Only lines that contain the string "chain" should be returned from the material below.
═══ DATA
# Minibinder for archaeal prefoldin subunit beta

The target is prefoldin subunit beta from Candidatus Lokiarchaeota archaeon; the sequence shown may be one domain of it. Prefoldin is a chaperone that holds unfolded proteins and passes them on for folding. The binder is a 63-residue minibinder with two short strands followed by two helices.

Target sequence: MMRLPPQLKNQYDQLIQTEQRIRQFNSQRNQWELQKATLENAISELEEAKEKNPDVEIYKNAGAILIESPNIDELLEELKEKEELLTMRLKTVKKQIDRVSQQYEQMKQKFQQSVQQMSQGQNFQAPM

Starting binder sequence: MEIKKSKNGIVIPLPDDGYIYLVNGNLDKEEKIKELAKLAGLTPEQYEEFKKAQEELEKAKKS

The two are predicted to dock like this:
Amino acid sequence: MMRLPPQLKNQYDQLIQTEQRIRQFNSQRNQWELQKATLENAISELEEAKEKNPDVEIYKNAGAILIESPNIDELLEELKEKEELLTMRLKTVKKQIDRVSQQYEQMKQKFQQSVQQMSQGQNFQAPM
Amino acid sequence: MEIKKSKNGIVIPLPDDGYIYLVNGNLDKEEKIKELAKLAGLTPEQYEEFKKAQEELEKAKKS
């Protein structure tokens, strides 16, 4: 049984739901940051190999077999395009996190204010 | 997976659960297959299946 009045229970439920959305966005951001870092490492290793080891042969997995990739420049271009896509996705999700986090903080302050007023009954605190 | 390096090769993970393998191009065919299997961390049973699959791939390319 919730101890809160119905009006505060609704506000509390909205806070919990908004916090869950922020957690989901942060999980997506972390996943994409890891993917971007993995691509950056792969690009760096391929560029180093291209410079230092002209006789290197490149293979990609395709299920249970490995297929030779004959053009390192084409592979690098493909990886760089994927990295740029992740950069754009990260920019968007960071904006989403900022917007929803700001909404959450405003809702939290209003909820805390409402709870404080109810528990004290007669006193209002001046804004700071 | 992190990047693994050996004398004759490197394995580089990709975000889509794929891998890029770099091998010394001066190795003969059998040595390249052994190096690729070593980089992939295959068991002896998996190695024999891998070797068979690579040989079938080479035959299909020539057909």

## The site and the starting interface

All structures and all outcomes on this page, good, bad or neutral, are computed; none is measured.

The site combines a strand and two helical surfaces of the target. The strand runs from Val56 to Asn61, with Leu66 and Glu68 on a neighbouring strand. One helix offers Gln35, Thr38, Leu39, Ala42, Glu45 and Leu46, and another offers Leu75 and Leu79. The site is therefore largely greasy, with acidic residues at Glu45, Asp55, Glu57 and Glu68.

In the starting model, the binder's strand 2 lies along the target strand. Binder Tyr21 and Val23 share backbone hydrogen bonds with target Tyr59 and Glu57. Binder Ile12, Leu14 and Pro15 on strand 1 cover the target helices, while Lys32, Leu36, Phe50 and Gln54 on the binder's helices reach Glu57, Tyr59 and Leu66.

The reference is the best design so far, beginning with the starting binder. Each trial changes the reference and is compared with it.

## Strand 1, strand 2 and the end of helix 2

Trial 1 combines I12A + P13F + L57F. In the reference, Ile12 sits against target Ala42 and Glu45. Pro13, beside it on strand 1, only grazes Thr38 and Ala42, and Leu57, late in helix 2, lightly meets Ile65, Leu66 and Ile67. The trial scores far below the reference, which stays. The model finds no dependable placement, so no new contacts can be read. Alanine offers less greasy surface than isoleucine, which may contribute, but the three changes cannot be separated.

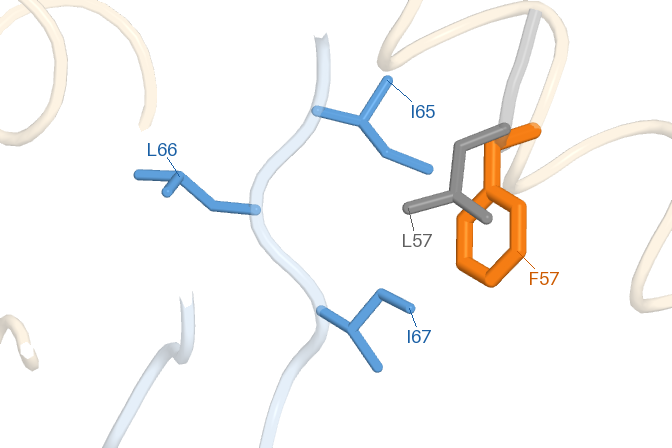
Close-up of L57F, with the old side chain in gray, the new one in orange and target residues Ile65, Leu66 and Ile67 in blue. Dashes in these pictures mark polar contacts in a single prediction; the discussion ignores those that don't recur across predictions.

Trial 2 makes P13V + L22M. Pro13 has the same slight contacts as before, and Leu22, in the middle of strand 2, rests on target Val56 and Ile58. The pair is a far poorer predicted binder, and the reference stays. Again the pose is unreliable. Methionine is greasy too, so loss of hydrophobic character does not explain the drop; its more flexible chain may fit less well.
══════
- WRITTEN RESPONSE -
Close-up of L57F, with the old side chain in gray, the new one in orange and target residues Ile65, Leu66 and Ile67 in blue. Dashes in these pictures mark polar contacts in a single prediction; the discussion ignores those that don't recur across predictions.
Trial 2 makes P13V + L22M. Pro13 has the same slight contacts as before, and Leu22, in the middle of strand 2, rests on target Val56 and Ile58. The pair is a far poorer predicted binder, and the reference stays. Again the pose is unreliable. Methionine is greasy too, so loss of hydrophobic character does not explain the drop; its more flexible chain may fit less well.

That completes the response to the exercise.